The evidence of this is all around us.  From wedding dresses to children’s toys, we see individuals producing to satisfy desires that have nothing to do with fulfilling the basic needs of existence. An abundance of capital is what generates wealth and allows men to live and not merely exist. The desire to create an abundance of means, to produce more than what’s needed now, is the defining characteristic of man.

By producing an abundance of goods now, men free up their time for other desires later.  Man is always looking for a way to increase his general wage level (the amount of satisfactions he is able to fulfill) and in most cases, abundance is the cause of this, because it makes the good cheaper.

The cheaper things are, the more an individual’s effort is worth, and the richer the man becomes.  Man’s wealth is measured by how much he is able to consume or trade, which is necessarily determined by his level of production and the ability for him to keep what he produces.  Men everywhere always want to find a way to get more with having to do less.  This aversion to labor and desire for an abundant life is the igniter of Society; its fuel is production and trade.

Society is a label for an economic phenomenon.  It is the collective cooperation of individuals each seeking to better their own circumstances through production and trade in order to consume more and thereby meet more non-essential desires.   Through trading and cooperating with other individuals, man has access to more goods with the same amount of labor.

Every productive individual sees an increase in their general wage level because of the larger abundance of available goods within the marketplace of Society.  Society is then simply a labor saving institution.  It is not designed or planned, it happens through spontaneous interactions enabled by production, and fueled by a desire to hopefully fulfill more satisfactions through less effort.

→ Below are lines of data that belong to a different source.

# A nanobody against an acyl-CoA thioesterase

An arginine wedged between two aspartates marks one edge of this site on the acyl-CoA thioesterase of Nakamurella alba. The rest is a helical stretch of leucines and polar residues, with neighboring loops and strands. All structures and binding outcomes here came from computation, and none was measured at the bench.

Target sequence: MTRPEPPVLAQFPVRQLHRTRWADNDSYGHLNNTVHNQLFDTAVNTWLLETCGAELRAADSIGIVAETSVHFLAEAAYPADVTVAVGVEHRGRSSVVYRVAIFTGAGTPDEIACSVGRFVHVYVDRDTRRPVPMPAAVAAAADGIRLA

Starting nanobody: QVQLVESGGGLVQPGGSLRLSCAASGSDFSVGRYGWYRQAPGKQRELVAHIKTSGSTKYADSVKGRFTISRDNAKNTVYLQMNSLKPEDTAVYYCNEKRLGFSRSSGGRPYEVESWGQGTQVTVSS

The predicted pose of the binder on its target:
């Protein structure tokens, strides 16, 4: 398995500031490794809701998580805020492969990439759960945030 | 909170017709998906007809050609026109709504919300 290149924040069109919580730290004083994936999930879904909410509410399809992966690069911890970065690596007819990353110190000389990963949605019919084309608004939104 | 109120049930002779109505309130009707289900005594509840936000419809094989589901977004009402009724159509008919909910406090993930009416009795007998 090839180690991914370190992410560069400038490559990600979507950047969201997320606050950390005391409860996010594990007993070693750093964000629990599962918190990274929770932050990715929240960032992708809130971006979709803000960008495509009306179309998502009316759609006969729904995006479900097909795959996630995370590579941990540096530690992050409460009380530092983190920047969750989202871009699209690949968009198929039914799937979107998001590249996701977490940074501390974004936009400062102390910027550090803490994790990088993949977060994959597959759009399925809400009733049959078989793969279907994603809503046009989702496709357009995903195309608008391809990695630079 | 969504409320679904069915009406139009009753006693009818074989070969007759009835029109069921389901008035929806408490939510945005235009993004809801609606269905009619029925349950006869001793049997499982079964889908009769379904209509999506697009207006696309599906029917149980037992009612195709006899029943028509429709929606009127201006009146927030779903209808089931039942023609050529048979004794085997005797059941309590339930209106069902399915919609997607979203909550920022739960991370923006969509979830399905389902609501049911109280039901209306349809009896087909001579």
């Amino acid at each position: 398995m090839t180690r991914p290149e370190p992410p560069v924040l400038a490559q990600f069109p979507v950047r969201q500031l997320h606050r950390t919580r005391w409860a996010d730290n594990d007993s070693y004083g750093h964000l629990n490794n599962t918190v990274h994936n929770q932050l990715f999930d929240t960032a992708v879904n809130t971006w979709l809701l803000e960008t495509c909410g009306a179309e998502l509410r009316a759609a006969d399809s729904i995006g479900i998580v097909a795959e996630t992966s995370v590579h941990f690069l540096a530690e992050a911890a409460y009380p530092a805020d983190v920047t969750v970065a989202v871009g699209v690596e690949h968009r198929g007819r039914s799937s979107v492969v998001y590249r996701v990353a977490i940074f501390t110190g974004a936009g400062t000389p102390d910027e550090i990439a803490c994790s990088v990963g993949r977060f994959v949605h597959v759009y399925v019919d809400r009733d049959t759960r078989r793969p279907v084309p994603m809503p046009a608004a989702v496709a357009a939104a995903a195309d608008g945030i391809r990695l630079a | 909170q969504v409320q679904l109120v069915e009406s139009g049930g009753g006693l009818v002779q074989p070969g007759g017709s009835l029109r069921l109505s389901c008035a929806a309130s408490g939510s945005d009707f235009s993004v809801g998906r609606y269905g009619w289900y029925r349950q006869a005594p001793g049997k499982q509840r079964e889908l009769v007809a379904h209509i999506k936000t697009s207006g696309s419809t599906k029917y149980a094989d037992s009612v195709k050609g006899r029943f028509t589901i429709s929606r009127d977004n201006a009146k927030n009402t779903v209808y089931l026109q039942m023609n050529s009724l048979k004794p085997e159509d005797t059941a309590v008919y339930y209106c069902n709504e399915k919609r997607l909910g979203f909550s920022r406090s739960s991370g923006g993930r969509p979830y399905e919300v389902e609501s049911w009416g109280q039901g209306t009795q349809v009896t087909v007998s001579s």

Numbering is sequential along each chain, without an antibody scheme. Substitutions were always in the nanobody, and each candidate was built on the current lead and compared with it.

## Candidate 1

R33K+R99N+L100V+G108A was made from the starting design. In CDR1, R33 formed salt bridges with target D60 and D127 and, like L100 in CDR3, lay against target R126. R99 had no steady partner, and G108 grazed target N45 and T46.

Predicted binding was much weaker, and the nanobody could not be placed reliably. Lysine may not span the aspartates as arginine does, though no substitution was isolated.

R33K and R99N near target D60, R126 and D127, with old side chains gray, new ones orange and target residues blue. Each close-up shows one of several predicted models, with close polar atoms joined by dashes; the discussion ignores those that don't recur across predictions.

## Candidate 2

This growing abundance leads to the opportunity to specialize.  When man is alone he produces whatever he needs to survive, but when man is surrounded by others, he can produce what he is best at, and trade for other goods.  Rather than be a jack-of-all trades, a man can labor according to his advantage and produce the most he can with his effort.  This increase in production and decrease in effort cause his wages to rise.  He is able to satisfy more desires as a result of specialization.

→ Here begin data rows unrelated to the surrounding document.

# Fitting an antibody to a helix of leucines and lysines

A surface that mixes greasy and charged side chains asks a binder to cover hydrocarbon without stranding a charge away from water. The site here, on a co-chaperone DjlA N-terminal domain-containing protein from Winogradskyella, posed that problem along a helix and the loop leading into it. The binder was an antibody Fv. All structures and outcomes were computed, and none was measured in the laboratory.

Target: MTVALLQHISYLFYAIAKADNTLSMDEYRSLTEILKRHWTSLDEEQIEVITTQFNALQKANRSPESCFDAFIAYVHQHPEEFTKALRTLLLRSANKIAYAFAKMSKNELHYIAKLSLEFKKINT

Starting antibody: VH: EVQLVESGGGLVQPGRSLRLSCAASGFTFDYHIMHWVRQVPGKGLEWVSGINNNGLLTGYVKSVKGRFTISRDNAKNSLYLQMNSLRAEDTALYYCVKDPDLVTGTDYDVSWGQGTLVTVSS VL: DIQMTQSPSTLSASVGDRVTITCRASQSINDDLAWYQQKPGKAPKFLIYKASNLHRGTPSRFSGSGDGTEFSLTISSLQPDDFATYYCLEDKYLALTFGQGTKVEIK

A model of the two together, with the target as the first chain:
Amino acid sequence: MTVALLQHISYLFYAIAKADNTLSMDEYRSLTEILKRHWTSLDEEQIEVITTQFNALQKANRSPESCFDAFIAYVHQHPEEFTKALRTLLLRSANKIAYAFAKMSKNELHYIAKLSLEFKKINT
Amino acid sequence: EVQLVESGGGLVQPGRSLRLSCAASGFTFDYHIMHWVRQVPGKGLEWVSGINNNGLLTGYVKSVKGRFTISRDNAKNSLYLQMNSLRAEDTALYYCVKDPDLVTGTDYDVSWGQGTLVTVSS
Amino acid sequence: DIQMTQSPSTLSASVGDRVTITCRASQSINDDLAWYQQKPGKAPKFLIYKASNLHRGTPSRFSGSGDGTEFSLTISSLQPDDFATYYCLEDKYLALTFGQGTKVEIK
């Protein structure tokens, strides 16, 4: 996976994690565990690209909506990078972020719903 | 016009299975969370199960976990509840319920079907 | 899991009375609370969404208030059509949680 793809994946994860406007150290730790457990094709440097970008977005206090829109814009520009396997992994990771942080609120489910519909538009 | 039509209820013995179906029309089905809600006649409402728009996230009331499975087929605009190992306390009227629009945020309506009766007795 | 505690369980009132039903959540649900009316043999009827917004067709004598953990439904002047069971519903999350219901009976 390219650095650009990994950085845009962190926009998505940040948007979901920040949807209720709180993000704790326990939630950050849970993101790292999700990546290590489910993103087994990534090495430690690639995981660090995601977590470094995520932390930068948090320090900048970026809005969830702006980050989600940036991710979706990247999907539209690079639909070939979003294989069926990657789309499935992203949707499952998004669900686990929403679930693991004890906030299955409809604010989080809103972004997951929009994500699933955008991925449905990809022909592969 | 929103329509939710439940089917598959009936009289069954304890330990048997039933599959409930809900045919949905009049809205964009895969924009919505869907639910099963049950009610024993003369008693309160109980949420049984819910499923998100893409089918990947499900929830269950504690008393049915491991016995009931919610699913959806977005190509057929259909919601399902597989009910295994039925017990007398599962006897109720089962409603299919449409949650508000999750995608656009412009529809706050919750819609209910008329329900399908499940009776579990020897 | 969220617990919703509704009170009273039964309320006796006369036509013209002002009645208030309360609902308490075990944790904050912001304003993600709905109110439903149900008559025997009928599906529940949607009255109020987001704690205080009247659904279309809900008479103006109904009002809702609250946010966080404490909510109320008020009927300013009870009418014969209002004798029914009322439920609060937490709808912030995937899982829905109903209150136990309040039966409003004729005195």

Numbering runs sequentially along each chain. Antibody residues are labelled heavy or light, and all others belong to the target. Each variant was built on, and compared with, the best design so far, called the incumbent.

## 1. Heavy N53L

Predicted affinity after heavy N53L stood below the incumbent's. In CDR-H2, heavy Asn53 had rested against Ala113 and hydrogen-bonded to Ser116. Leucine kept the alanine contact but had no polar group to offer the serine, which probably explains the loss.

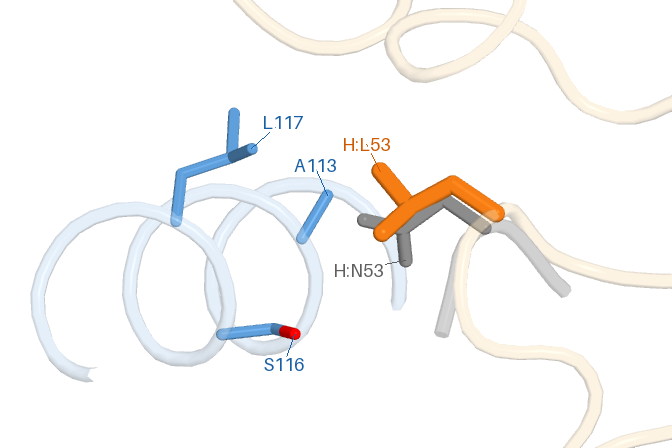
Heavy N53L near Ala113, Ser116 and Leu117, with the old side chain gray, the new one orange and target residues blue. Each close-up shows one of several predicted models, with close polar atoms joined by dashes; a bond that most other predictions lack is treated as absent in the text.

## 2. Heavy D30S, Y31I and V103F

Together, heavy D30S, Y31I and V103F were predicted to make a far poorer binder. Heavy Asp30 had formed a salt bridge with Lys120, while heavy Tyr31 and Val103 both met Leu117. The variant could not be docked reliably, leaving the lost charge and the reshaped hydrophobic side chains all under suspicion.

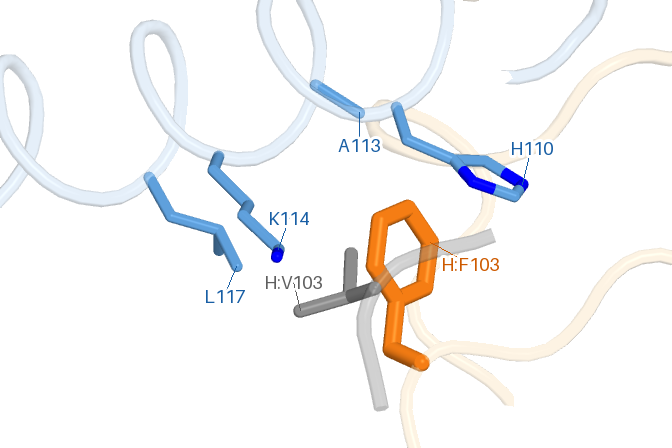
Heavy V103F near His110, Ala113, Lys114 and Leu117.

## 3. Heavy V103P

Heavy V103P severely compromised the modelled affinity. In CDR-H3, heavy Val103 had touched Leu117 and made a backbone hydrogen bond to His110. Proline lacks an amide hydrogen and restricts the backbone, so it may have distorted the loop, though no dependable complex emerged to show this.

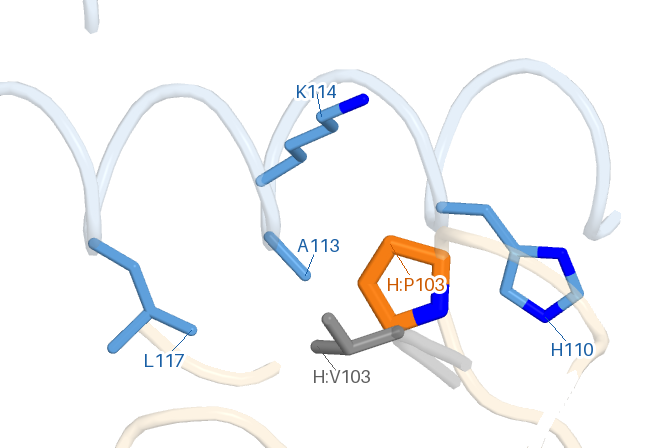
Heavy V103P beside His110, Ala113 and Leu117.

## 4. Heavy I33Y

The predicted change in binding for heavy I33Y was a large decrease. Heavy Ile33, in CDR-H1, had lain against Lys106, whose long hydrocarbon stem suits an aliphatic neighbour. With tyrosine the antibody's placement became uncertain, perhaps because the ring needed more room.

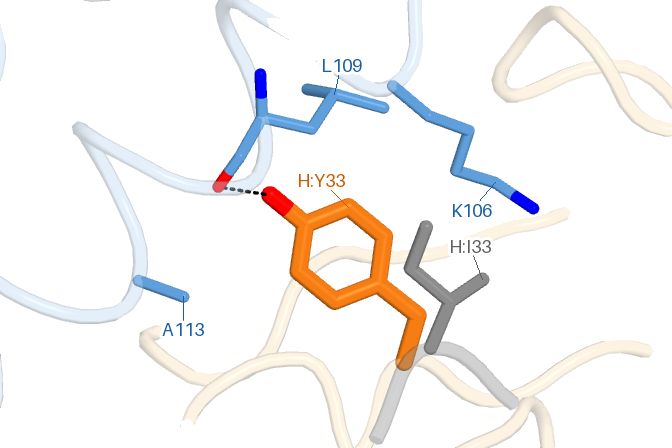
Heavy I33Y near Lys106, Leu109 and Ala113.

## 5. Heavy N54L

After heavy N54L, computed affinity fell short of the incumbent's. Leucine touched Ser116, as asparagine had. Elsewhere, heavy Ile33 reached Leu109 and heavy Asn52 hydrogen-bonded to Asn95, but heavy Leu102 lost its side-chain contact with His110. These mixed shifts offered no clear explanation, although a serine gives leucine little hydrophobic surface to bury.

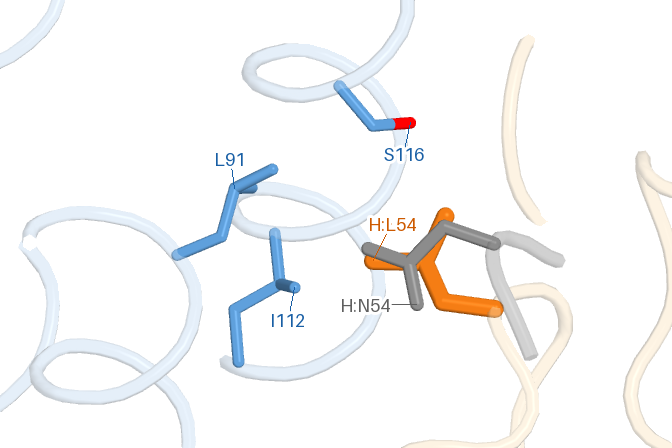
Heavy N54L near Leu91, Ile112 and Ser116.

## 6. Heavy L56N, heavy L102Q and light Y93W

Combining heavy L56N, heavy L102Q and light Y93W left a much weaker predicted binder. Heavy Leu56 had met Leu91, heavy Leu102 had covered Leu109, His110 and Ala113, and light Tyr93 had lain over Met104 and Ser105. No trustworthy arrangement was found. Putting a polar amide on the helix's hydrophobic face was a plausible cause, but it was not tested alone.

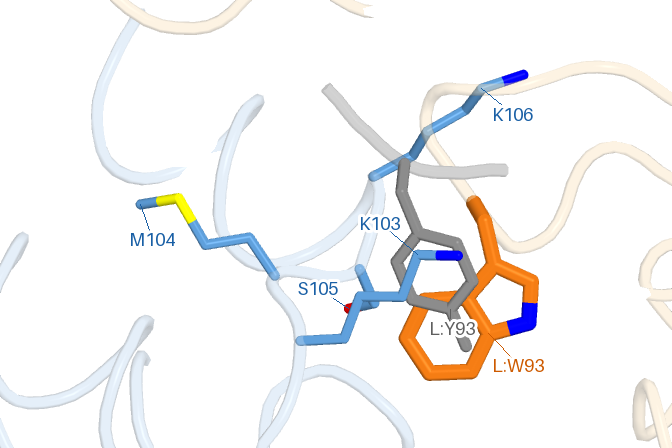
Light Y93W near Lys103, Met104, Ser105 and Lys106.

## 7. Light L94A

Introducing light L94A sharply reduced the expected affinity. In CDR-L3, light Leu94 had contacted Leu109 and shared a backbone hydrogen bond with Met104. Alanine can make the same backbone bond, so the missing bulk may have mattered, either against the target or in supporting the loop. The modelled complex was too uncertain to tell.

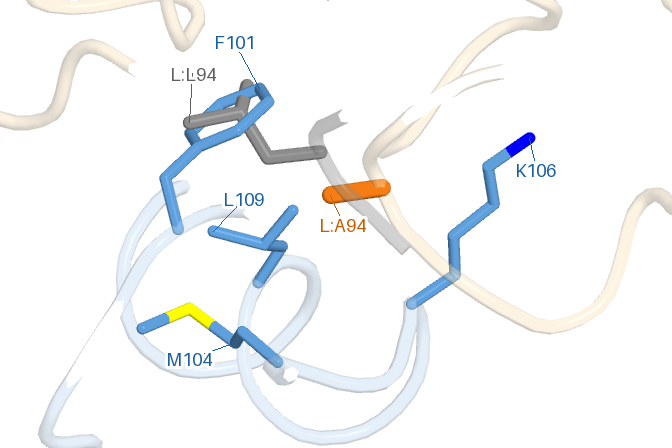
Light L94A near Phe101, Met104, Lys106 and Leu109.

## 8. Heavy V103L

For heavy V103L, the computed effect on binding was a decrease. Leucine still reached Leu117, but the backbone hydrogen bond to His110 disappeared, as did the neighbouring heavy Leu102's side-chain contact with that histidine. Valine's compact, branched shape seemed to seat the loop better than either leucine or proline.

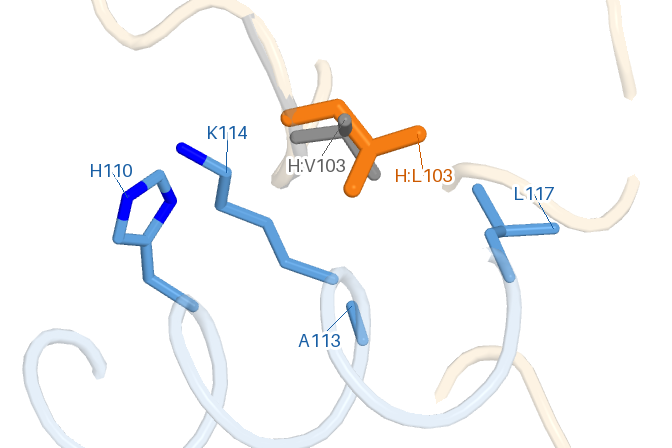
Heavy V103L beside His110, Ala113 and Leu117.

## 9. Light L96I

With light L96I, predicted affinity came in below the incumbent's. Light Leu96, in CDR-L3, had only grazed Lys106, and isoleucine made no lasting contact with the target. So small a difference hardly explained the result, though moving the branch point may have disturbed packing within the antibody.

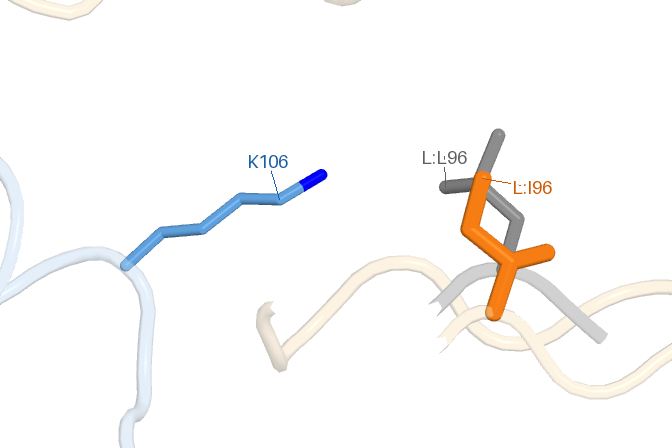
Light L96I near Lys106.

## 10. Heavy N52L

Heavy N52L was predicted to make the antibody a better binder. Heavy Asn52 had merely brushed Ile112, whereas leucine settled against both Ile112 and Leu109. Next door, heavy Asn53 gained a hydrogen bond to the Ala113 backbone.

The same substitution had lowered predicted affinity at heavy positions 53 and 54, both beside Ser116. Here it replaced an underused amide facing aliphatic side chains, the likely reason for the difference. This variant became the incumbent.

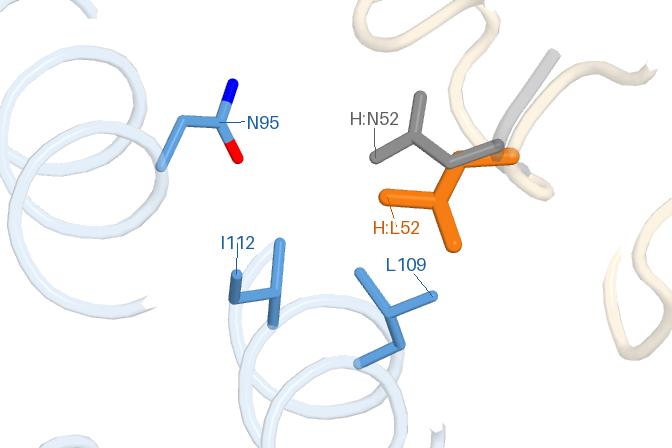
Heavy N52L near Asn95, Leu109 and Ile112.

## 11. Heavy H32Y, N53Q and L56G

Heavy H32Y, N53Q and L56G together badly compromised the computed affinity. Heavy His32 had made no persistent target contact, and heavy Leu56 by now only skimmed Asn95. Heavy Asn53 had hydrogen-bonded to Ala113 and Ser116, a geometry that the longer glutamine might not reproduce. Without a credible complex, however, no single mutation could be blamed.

The goal of Society then, is to provide individuals with access to more goods by interacting with more people through trade.  It is a unifier, and it knows no boundaries.  Through the process of specialization, producers become interdependent.  Their consumption depends on the successful production of others.  It brings people together through their mutual insistence to make up for their own lack of satisfactions.  It seeks to eliminate scarcity in order to raise the general wage level by reducing the price of valuable goods.

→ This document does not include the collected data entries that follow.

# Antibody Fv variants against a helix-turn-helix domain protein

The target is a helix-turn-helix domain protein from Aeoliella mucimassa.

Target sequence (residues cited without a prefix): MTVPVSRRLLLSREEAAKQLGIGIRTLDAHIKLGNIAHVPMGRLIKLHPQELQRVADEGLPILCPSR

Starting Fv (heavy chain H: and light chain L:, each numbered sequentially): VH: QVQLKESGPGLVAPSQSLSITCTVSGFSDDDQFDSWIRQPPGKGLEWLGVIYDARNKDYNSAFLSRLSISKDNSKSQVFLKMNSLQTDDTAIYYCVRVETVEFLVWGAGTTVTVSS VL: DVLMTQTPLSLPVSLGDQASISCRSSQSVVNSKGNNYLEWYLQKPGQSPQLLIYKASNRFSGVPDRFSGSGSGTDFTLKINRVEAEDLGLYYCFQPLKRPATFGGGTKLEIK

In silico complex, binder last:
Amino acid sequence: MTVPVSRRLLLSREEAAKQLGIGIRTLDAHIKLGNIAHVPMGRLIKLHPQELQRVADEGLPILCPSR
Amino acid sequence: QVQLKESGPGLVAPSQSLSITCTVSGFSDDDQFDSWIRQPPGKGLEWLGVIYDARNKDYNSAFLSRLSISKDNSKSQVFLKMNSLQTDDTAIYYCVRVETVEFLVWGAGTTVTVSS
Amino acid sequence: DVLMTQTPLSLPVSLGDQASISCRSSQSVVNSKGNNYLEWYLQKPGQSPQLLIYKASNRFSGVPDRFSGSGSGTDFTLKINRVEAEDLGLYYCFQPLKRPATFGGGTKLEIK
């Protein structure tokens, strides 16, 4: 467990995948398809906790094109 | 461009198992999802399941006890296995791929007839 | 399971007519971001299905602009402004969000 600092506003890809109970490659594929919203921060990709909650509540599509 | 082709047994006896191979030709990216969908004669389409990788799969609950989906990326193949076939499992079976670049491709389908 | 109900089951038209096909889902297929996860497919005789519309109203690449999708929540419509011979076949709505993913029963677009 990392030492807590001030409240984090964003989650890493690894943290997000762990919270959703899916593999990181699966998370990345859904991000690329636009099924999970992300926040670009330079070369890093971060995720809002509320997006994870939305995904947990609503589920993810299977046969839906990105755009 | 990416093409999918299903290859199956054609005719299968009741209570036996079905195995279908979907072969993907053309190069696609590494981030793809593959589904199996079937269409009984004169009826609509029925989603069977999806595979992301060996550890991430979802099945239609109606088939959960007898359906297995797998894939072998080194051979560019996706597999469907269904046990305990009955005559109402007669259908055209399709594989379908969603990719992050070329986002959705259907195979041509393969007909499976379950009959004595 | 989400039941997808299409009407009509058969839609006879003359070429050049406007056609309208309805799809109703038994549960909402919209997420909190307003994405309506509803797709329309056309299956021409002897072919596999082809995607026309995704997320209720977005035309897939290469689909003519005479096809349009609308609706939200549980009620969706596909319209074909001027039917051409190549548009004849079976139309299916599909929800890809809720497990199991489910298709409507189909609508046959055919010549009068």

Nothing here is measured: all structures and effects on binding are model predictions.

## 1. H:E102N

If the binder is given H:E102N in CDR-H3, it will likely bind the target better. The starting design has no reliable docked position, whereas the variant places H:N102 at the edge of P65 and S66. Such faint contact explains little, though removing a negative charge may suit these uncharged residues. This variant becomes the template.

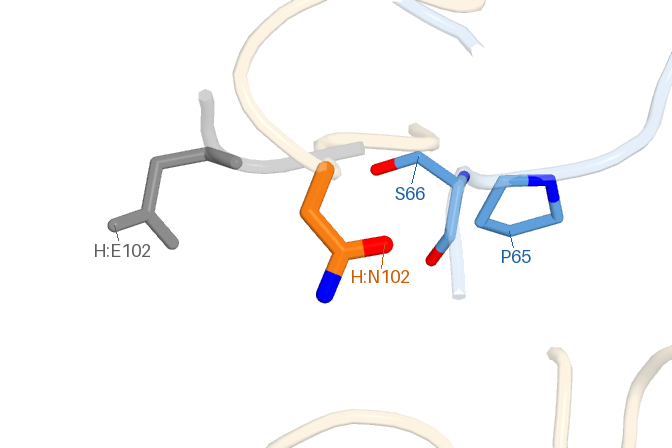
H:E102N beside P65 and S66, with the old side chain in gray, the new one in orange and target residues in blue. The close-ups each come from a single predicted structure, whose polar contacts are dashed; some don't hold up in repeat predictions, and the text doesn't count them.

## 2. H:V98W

Unfortunately, this creation of abundance and interaction with others also sets the stage for people who are obsessed with getting something for nothing to begin pilfering from the producers.

Thieves believe they can save time and effort by stealing.  Theft is their labor saving device.  This behavior acts in contradiction to Society.  It halts Societies’ progress away from scarcity.

In order to fight this anti-social, predatory behavior producers begin to use their time defending their property rather than producing more.  The threat of theft causes accumulated capital to be used to pay security specialists.  These specialists produce no goods of their own, and do not directly add to the wealth of Society. This can only happen once Society accumulates enough capital to be used for non-good producing activities.  This is the root of Government.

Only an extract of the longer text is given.